There are some caveats with this experiment.
- Different move sets may work better with different personalities.
- Different Amiibo may work better with different personalities.
- These matches were Link vs. Link. Other personalities may work better against different characters.
- Theses were vanilla matches. Spirits could change the results.
- Even with first to five wins there weren’t many rounds run.
- The final stage personalities may be so specialized they aren’t as effective. The first or second stage personalities may be more balanced.
- Personality labels are not granular. There are many underlying stats, ex. Aggression, Defensiveness, Edgeguard, Anticipation, and many more. Several of those are two bytes each. That gives over 65,000 possible values for each stat. Even within one personality there is a lot of variation.

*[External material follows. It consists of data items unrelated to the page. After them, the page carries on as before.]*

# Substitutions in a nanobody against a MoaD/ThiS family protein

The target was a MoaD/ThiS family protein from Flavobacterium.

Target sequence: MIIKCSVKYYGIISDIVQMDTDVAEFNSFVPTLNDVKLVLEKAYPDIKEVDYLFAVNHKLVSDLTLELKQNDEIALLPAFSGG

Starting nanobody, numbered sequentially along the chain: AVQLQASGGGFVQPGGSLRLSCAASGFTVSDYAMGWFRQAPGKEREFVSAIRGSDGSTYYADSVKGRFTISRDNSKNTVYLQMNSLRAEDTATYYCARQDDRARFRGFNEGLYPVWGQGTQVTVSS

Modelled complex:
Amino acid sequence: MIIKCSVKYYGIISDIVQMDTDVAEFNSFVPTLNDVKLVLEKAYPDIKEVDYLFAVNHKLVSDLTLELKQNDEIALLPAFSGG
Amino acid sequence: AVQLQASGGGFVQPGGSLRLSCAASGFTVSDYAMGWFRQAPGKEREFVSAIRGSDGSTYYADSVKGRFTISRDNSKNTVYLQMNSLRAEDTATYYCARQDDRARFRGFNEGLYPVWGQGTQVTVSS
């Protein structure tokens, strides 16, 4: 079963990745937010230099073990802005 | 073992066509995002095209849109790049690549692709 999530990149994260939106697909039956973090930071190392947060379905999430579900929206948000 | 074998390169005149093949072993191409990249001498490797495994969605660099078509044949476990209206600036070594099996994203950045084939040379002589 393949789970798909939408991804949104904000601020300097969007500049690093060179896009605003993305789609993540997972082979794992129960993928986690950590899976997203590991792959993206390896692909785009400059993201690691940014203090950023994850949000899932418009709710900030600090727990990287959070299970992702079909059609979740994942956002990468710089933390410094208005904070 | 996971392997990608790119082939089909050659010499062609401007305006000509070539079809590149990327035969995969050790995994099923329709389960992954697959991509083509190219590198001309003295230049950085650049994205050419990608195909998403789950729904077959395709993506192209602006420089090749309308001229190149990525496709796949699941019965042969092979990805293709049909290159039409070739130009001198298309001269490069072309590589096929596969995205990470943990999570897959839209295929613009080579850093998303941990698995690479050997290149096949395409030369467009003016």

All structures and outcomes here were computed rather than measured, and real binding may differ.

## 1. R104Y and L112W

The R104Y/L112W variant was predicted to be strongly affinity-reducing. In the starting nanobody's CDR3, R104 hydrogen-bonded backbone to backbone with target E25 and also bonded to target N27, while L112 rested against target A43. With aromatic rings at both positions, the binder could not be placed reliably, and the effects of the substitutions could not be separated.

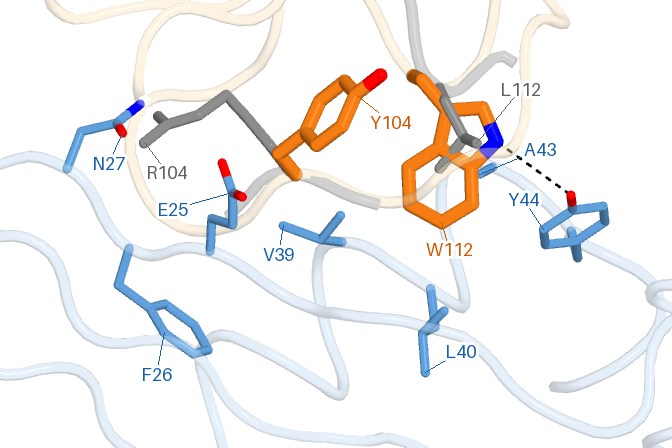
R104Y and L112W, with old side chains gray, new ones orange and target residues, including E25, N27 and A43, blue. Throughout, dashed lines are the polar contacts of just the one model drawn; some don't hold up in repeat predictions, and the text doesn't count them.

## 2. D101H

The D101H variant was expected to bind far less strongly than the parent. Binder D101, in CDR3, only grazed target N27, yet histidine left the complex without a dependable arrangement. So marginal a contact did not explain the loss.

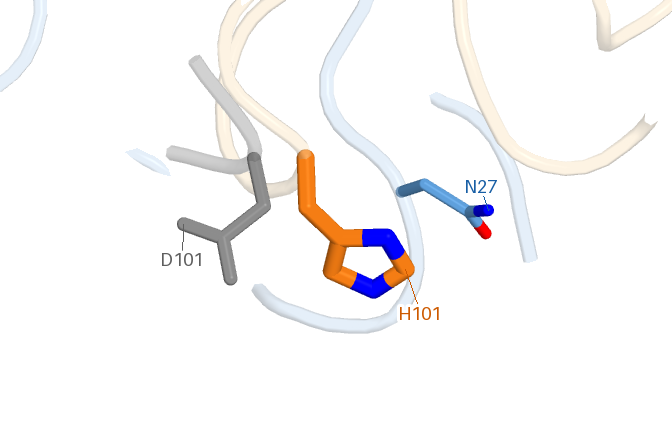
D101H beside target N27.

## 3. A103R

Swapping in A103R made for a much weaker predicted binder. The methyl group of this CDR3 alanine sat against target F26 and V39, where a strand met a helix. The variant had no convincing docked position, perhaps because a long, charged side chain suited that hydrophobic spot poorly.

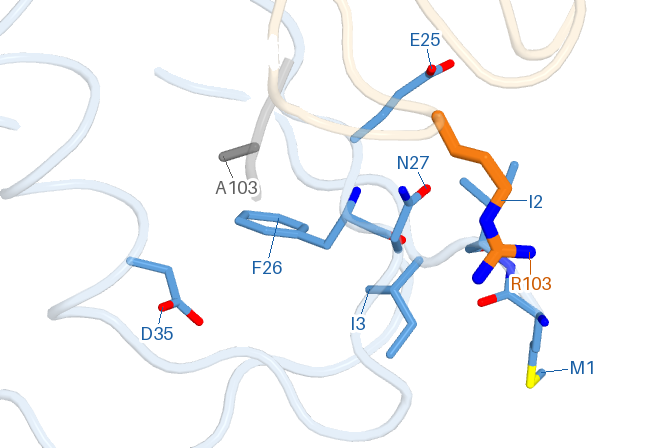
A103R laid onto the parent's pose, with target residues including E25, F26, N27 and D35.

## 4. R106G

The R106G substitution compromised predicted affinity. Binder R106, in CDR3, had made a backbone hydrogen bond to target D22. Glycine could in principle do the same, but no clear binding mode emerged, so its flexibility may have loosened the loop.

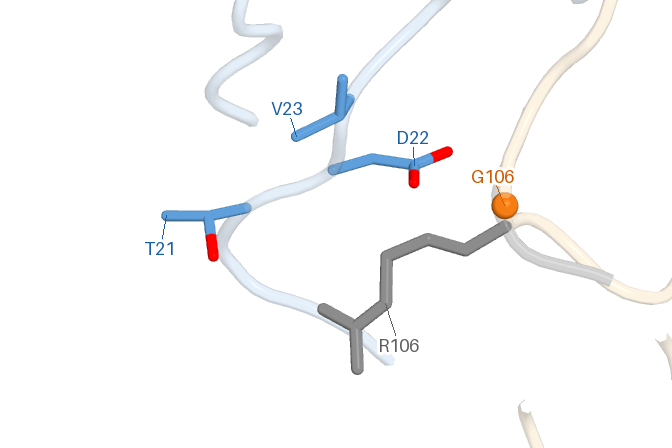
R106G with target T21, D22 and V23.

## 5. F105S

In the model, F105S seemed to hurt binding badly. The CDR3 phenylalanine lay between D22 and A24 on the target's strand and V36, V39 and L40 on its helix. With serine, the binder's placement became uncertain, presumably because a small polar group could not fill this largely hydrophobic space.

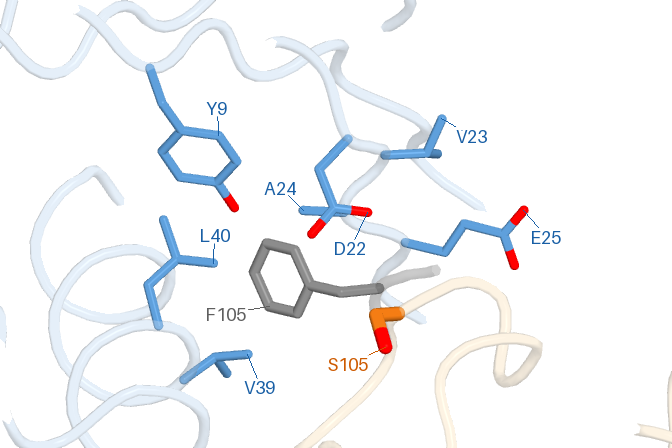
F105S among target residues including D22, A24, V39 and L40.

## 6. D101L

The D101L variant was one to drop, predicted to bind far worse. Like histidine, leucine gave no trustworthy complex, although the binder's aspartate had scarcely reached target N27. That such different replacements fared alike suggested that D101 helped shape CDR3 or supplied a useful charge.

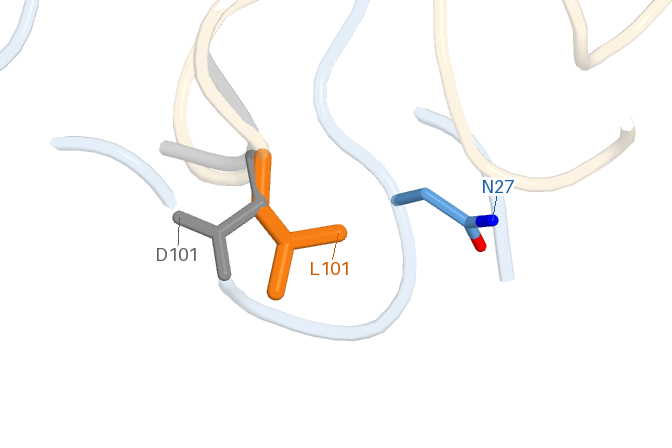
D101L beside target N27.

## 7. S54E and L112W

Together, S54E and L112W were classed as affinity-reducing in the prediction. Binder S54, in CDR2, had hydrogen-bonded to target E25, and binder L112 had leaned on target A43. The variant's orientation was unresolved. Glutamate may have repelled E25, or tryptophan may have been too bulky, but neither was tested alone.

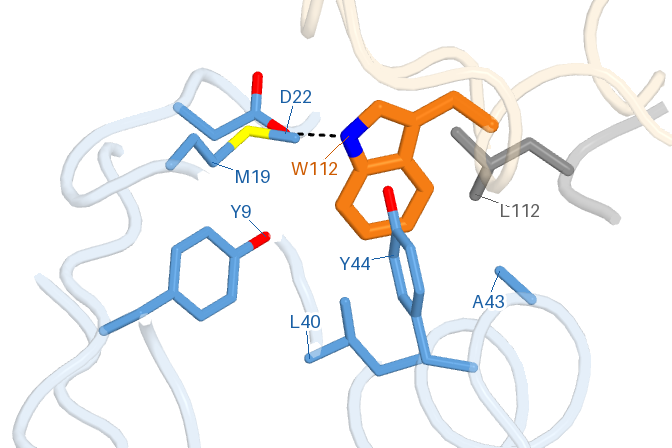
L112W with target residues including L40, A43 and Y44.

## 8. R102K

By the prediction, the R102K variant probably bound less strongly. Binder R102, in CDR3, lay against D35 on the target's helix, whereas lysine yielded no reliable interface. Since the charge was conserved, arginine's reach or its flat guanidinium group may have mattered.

- This means giving different spirits likely would have given slightly different personalities.
Enough about the procedure. Let’s look at the results.
For each match I recorded wins/loses, KOs/falls, and damage given/received. From that I derived several key metrics.
The full data set is here.
How many first-to-five matches the personality won.
Matches won to total games.
Damage Given Per Game
Average damage per game.
Damage Given Per KO
Average damage a personality did to get kill. Lower is better. This metric may be more important than damager per game. This means a personality can get kills sooner.
Damage Received Per Fall
Average damage before dying. Higher is better. Shows how long a personality can survive.
Surprisingly, the more aggressive personalities survived longest.
KOs Per Game
Average number of kills per game. For a three-stock game, closer to 3 is best.
KOs Per Fall
Number of kills per own death. Greater than 1 is good.
The Offensive personality is a clear winner with Lightning Fast in a close second. Offensive is top is every metric except one. Lightning Fast was able to kill at a slightly lower damage on average.
Sly only won a single game. It played too safely and just wasn’t able to get reliable kills. These personalities show the best defense is a good offense.
Clearly personality does matter. Most people I’ve talked to end up with an Enthusiastic personality. With Enthusiastic in the Offensive branch, they are already in a good position. This could explain the sentiment that personality doesn’t matter. If you always end up with a personality optimized for kills then you can focus more on tuning an Amiibo’s move set. Again, it’s a very pragmatic strategy.
This research would not have been possible without all the modders out there, especially fudgepop01. Thank you for your contributions to the Amiibo community.